Aksi tersebut dipusatkan di ruas penghubung Kecamatan Ngetos–Berbek yang mengalami kerusakan parah.
Kerusakan jalan diduga kuat oleh aktivitas truk tambang yang setiap hari melintas dengan muatan melebihi tonase. Meski telah berulang kali menyampaikan keluhan kepada pihak pengusaha tambang, warga mengaku hingga kini hanya menerima janji tanpa adanya realisasi perbaikan jalan.
“Warga sudah sering meminta perbaikan, tetapi hanya janji yang kami terima,” ujarnya.
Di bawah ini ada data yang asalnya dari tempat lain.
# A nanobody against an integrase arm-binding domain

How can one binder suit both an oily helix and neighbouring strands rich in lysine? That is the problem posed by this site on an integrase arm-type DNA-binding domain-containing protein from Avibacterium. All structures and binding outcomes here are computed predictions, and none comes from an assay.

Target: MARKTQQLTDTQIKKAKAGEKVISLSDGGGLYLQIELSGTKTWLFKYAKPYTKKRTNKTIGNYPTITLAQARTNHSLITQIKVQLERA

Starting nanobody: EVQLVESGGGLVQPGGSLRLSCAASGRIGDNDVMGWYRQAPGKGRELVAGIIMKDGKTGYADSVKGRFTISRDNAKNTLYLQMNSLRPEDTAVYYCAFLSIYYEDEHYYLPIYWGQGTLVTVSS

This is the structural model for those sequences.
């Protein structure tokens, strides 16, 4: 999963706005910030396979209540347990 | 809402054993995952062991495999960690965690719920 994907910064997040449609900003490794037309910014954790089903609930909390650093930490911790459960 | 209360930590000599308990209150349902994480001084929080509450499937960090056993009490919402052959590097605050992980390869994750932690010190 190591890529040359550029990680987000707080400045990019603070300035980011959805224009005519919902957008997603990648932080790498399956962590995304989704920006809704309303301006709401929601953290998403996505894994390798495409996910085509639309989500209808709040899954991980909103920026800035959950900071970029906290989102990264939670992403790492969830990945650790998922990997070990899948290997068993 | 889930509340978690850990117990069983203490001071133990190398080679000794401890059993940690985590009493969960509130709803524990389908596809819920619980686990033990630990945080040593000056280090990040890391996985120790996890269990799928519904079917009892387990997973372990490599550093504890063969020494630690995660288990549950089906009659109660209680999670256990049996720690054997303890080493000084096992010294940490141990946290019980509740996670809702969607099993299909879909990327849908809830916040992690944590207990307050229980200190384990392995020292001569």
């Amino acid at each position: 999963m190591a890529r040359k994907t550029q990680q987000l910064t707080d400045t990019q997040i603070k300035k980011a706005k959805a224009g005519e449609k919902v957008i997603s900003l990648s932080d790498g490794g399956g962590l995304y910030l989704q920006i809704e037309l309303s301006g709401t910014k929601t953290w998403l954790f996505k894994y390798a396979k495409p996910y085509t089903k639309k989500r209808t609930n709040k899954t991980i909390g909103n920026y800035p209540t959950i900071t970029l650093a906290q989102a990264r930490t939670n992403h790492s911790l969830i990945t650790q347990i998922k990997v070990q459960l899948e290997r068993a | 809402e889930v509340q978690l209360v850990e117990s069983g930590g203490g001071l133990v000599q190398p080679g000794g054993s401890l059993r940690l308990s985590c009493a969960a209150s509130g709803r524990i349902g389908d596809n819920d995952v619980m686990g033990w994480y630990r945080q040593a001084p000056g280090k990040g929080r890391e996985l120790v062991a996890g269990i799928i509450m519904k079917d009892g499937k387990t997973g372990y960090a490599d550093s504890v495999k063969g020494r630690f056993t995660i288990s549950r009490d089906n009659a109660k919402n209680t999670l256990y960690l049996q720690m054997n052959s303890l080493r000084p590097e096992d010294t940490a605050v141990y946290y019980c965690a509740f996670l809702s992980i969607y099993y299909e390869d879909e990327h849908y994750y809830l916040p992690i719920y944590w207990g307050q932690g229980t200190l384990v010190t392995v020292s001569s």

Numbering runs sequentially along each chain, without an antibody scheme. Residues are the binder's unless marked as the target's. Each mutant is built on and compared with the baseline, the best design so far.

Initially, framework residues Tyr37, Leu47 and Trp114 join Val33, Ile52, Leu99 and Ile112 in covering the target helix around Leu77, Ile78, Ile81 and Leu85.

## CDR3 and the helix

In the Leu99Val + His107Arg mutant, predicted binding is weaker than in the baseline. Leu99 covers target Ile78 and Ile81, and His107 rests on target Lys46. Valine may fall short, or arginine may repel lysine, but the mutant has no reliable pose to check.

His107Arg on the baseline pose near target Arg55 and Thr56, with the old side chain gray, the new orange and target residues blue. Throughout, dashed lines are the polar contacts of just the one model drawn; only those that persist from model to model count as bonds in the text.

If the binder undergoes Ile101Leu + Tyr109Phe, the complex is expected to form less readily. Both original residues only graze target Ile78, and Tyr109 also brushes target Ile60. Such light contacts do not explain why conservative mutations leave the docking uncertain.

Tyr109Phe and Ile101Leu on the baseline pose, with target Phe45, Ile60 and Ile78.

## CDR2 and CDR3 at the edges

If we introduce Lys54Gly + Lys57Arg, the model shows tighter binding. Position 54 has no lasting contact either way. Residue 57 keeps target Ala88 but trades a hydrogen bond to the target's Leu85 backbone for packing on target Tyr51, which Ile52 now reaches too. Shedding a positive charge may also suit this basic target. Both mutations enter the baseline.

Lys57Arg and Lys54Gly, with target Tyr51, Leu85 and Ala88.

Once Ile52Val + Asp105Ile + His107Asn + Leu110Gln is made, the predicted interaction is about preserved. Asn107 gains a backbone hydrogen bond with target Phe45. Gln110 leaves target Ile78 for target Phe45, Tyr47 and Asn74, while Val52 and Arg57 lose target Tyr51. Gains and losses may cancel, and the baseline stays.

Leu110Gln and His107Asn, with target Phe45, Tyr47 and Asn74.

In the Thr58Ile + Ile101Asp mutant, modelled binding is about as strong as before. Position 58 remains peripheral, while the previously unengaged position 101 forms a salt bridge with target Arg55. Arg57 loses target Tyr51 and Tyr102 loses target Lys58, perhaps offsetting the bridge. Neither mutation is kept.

Dalam aksi tersebut, warga menuntut agar seluruh truk tambang dilarang melintas di ruas jalan tersebut sampai pihak pengusaha memenuhi komitmennya untuk memperbaiki jalan yang rusak. Untuk mempertegas tuntutan, warga juga memasang banner dan spanduk di tengah jalan.

Warga meminta penghentian sementara seluruh aktivitas tambang hingga perbaikan jalan melalui pengecoran beton benar-benar direalisasikan. Selain itu, mereka meminta armada tambang tidak lagi melintas sebelum proses perbaikan selesai dilakukan.
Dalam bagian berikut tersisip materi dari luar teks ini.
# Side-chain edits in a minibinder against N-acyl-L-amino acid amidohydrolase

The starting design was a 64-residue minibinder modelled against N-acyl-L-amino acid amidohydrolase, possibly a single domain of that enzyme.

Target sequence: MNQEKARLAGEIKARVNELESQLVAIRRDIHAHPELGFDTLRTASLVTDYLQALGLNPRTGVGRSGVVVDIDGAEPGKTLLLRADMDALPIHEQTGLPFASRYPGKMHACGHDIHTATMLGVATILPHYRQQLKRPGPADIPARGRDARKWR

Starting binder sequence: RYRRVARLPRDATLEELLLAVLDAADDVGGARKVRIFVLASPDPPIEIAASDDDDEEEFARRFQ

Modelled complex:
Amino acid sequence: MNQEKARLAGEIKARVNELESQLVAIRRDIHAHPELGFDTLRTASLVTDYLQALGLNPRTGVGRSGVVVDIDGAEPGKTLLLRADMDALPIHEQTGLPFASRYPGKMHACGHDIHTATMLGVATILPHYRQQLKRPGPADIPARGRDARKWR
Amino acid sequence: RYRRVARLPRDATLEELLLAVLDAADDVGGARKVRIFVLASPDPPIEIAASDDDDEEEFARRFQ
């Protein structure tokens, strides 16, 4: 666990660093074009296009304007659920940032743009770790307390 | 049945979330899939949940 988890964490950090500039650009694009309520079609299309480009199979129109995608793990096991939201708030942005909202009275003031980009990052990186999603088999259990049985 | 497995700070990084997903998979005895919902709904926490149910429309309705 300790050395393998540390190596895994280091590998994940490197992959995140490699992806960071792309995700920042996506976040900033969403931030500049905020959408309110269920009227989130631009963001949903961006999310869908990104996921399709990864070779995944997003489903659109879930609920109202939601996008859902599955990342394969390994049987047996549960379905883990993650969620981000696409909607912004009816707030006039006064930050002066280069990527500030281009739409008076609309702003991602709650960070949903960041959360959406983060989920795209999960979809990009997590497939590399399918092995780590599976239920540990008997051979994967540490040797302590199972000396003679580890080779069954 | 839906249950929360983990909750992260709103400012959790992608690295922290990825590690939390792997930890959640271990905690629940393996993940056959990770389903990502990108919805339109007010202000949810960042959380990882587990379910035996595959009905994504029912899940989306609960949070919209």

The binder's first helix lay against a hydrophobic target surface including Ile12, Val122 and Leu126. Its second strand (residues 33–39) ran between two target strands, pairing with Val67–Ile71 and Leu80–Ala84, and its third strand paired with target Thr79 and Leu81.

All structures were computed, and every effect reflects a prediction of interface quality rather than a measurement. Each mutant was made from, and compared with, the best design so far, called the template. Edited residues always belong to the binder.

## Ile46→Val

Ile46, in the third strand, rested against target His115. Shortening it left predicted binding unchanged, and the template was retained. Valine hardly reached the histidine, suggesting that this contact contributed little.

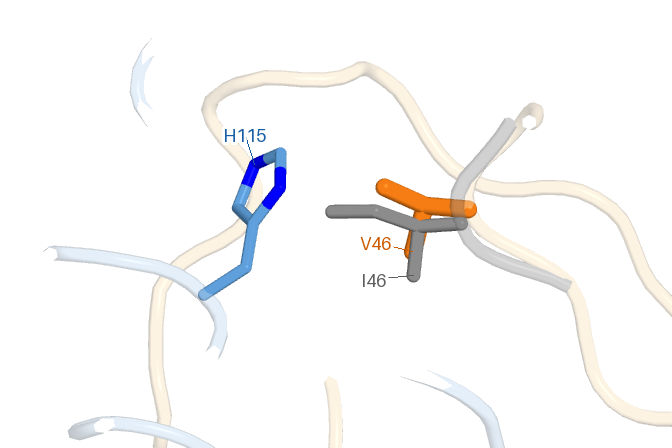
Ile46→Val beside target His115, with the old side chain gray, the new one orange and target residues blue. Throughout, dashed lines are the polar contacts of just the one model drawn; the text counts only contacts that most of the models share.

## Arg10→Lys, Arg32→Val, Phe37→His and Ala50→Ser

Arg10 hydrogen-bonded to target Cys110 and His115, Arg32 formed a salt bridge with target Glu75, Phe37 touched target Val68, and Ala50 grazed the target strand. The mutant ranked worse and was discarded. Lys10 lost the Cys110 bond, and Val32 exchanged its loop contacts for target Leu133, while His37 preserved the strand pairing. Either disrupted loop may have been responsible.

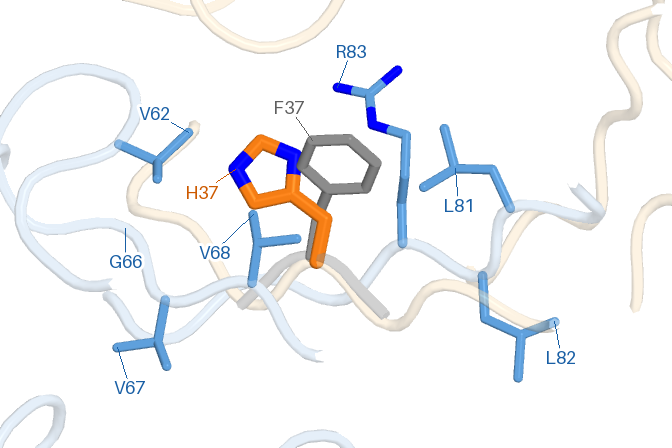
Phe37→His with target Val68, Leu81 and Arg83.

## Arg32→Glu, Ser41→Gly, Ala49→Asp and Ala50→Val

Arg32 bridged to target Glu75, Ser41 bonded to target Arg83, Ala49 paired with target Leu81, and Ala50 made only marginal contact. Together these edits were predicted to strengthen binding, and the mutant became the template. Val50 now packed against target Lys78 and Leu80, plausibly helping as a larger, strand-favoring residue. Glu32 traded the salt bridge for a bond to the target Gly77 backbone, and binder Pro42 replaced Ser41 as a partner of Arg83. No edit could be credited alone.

Lukman, salah satu perwakilan warga, mengatakan saat ini terdapat dua tambang yang beroperasi di wilayah tersebut. Menurutnya, lebih dari seratus truk tambang melintas setiap hari di depan rumah warga.
Pemerintah Kecamatan Ngetos mendatangi lokasi aksi untuk mediasi antara warga dengan pihak pengusaha tambang. Camat Ngetos, Nuri Prihandoko, mengatakan ruas jalan yang mengalami kerusakan akibat aktivitas tambang mencapai kurang lebih satu kilometer.
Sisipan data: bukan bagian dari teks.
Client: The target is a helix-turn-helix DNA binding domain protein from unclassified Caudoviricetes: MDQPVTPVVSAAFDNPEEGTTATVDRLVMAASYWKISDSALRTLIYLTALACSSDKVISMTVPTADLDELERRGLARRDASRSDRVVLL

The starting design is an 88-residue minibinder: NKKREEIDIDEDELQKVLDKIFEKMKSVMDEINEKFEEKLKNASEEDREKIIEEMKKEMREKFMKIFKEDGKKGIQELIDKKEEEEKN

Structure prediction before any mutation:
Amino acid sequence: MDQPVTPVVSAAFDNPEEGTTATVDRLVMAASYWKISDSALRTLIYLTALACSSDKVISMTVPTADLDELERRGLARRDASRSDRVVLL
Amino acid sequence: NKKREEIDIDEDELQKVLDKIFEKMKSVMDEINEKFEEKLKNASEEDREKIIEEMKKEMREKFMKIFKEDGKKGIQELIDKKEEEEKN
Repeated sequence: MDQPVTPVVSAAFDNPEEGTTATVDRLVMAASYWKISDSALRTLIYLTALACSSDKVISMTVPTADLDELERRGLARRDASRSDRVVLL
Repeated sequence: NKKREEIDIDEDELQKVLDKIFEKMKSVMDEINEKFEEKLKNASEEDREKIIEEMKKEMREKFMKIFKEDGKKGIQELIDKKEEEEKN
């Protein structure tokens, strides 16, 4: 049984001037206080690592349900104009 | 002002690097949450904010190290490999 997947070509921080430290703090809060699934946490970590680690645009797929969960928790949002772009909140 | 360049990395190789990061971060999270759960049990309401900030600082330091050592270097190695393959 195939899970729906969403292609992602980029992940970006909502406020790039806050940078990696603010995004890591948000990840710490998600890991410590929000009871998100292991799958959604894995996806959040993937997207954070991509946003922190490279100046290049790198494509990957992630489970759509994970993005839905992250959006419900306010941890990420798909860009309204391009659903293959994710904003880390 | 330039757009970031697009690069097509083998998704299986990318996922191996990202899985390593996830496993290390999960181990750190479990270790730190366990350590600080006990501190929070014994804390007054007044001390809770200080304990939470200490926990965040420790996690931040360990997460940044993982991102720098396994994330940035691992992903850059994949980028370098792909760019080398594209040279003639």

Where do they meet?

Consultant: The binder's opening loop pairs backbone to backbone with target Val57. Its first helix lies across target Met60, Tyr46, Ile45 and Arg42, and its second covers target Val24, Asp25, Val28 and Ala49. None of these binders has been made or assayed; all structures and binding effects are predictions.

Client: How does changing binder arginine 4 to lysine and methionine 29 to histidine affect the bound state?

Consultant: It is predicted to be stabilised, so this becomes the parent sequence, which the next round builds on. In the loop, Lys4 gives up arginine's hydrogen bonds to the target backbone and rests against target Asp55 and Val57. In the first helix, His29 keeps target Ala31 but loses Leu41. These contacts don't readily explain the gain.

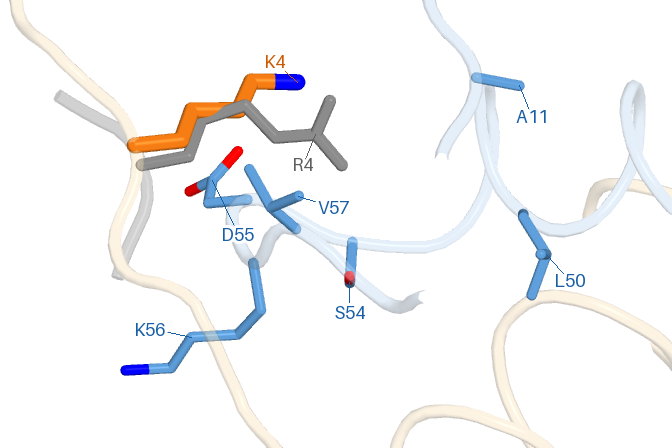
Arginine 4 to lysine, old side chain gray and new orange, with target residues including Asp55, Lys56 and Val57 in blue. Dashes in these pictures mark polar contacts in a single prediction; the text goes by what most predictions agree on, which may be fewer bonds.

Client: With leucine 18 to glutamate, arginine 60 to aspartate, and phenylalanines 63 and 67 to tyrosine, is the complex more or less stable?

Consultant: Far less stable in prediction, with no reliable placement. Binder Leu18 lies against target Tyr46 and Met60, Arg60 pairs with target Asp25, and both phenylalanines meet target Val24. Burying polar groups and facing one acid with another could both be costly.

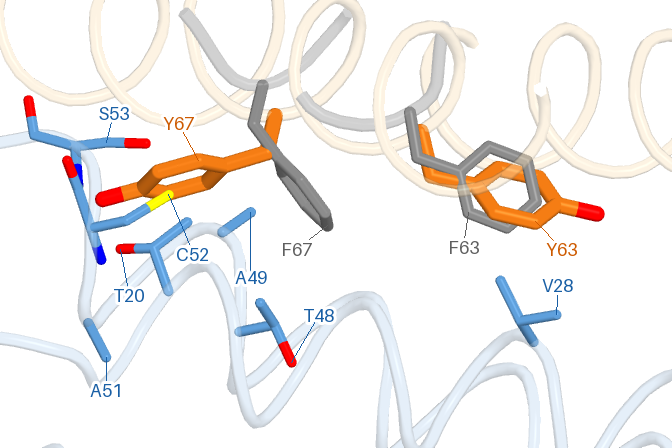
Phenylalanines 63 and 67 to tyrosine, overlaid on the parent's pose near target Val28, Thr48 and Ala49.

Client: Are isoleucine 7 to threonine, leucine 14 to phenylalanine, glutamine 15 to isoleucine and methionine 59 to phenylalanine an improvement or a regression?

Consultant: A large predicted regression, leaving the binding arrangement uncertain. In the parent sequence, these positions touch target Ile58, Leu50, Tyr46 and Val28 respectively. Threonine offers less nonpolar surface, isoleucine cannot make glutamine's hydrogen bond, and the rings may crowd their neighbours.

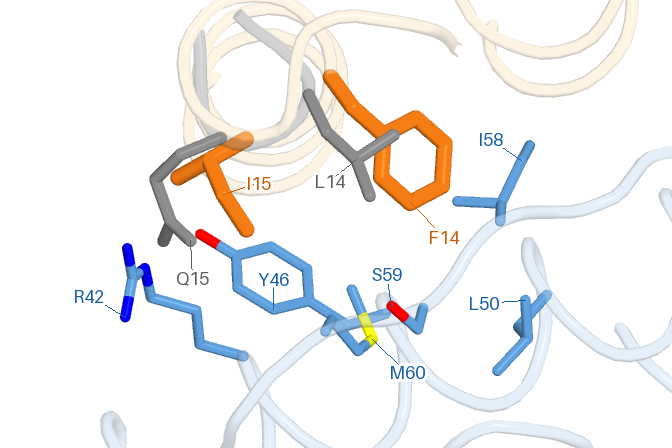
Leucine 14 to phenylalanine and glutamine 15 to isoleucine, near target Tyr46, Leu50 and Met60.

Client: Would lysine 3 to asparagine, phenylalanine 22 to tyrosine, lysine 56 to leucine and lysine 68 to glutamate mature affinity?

“Pihak pengusaha tambang telah sepakat untuk menghentikan sementara operasional sambil menunggu proses lanjutan,” jelasnya.
Sementara itu, Camat Ngetos Nuri Prihandoko menjelaskan, kerusakan jalan akibat aktivitas angkutan tambang mencapai sekitar satu kilometer. Ia mengatakan hasil koordinasi antara pemerintah, warga, dan pihak pengusaha menghasilkan kesepakatan untuk menghentikan sementara operasional tambang sambil menunggu proses penyelesaian dan tindak lanjut perbaikan jalan.
Meski demikian, warga masih berjaga di lokasi untuk memastikan kesepakatan tersebut dijalankan dan berkomitmen mengawal proses hingga perbaikan jalan benar-benar terealisasi dengan mendatangkan alat berat serta material ke lokasi.